Drug content uniformity :

 In solid dosage forms uniform distribution of medicaments remains a problem. The problem becomes more acute with potent medicaments administered in low doses. Hence, a number of capsules should be selected and assayed for drug content individually. Pharmacopoeias specify 30 capsules out of which 10 should be assayed individually in the first instance. Out of these at least 9 should be within ±15% of average and none should be beyond ±25. If 1 to 3 capsules out of the 10 assayed originally fall outside ±15% the remaining 20 should be assayed. Out of the total 30 capsules at least 27 should be within ±15% and no capsule should be beyond ±25%.

Quality control of tablets

Tablets may be evaluated for their physical characteristics, drug contents, dissolution sites, rate of release of drug etc.
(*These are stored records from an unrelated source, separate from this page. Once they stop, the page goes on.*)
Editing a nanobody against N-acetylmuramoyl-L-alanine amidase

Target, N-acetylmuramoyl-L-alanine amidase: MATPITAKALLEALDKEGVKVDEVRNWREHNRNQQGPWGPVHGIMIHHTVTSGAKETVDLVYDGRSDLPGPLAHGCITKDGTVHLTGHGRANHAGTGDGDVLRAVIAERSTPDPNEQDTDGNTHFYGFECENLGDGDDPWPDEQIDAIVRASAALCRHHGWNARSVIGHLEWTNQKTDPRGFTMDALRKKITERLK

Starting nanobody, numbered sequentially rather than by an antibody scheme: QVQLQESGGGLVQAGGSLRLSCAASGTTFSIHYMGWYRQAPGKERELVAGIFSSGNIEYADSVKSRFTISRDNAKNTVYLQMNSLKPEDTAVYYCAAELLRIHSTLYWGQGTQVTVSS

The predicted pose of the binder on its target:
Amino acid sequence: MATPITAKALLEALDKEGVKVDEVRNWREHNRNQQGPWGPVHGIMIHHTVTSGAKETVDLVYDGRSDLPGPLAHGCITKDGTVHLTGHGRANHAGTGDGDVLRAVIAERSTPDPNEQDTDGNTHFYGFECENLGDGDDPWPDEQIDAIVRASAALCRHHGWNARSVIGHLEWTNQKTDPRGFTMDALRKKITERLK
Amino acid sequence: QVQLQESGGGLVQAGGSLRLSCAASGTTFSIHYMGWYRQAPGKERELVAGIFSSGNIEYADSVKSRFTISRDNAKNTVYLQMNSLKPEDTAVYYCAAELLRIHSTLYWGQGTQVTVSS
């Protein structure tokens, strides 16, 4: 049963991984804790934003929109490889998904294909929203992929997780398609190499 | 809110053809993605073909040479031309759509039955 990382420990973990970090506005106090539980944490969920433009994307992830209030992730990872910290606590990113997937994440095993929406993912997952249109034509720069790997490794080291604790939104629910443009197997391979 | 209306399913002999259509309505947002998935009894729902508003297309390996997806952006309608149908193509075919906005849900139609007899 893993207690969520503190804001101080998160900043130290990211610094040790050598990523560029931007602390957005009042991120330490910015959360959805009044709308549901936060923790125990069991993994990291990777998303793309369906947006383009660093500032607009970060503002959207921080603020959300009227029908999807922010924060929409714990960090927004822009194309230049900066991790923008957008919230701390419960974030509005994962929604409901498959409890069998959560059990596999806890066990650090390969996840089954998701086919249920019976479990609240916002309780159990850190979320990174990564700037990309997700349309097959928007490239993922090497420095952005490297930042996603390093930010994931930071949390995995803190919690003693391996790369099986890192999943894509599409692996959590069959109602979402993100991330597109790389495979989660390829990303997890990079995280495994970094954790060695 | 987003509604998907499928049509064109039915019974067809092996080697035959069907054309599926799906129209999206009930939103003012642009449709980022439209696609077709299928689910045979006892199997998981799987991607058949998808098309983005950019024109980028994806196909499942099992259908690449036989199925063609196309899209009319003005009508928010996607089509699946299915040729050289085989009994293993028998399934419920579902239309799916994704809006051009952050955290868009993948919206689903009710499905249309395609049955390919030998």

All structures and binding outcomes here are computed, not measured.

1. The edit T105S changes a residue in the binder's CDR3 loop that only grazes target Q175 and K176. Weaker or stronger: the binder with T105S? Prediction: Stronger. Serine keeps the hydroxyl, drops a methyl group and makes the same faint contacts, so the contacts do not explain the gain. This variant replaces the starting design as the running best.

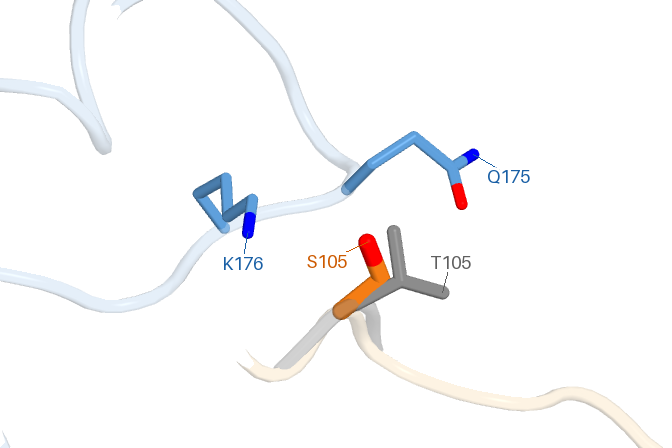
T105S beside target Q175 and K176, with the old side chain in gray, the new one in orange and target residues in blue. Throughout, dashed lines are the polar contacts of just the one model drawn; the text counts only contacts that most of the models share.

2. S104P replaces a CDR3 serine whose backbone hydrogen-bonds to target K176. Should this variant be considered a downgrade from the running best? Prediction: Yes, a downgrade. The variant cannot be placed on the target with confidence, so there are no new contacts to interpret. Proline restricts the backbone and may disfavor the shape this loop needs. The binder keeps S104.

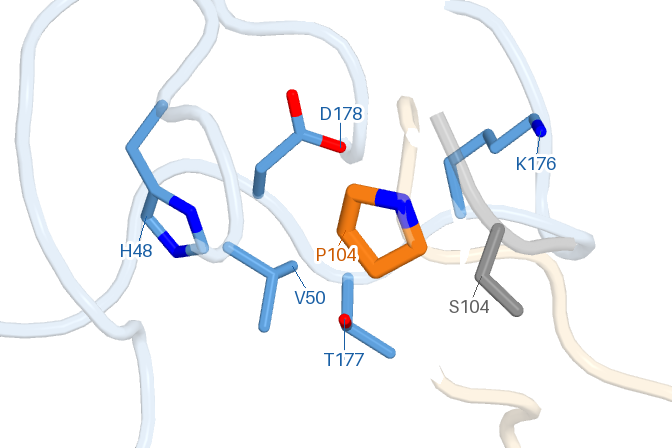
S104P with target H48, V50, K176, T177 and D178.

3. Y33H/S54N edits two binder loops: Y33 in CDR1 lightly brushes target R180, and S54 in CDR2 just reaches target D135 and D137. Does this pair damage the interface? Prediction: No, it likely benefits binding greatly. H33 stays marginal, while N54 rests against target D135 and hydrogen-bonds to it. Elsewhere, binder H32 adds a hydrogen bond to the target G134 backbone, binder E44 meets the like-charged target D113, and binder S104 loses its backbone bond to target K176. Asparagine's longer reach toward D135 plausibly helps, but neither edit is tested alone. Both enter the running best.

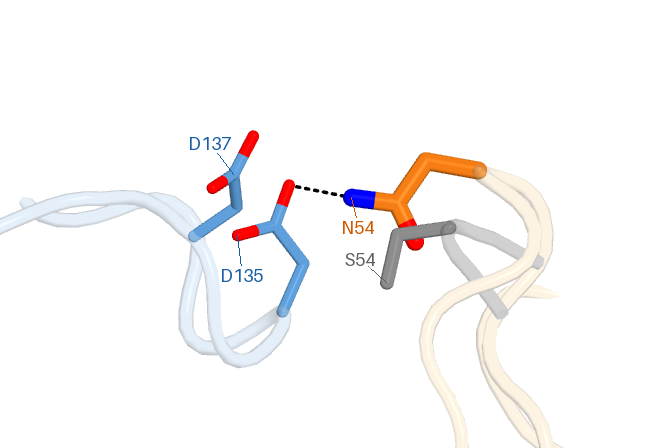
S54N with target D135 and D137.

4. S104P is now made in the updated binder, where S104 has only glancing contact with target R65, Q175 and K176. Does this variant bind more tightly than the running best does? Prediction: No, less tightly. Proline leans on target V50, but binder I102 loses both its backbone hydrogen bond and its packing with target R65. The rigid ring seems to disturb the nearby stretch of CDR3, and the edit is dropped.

Certain physical properties of drugs like uniformity of weight, hardness, friability, thickness, disintegration and dissolution times are important characteristics having a bearing on their handling and use.

(1) Weight Uniformity:

It is desirable that every individual tablet in a batch is uniform in weight, and the weight variation, if any, is within the permissible limits (generally ± 5% for tablets weighing more than 325 mg). Non-uniformity in weights can lead to variation in dosaging. Hence, all finished bathes of tablets should be sampled and tested for weight uniformity. Generally 20 tablets are weighed collectively and individually. From the collective weight average weight per tablet is calculated. The weights of individual tablets are then compared with the average weight to ascertain whether the variations in weights are within permissible limits or not. Some of the basic causes of weight variation of tablets are faulty incorporation of glidants and resultant poor flow of granules, wide variations in granule sizes, differences in lower punch length, improper lubricants etc.

(2) Hardness :

hardness of a tablet is indicative of its tensile strength and is measured in terms of load/pressure required to crush it when placed on its edge. A number of handy hardness testers such as, Mosanto type or Pfizer type are currently in use. A tablet hardness of about 5 kg is considered to be minimum for uncoated tablets for mechanical stability. The hardness is a function of physical properties of granules like their hardness and deformation under load, binders and above all the compressional force. The hardness has influence on disintegration and dissolution times and is as such a factor that may affect bioavailabilities.

(3) Thickness :

The thickness of a tablet depends mainly upon die filling, physical properties of materials to be compressed and compressional forces. There is bound to be a small variation in the thicknesses of individual tablets in a batch but it should be of such an order that it does not immediately become apparent to unaided eye. The thickness can be easily measured by micrometers or in holding trays with sliding caliper scale. Thickness should not vary beyond ± 5% of the standard value.

(4) Friability :

Friability generally refers to loss in weight of tablets in the containers due to removal of fine particles from their surfaces. However, in wider sense chipping and fragmentations can also be included in friability. Friability generally reflects poor cohesion o tablet ingredients. Standard devices have been fabricated to measure friabilities. Generally such instruments, marketed as `Friability Test Apparatus’ or `Friabilators’, consist of a circular plastic chamber, divided into 2-3 compartments. The chamber rotates at a speed of 25 r.p.m. and drops the tablets by a distance of 15 cms. Preweighed tablets are placed in the apparatus which is given 100 revolutions after which the tablets are weighed once again. The difference in the two weights represents friability. The weight loss should not be more than one percent.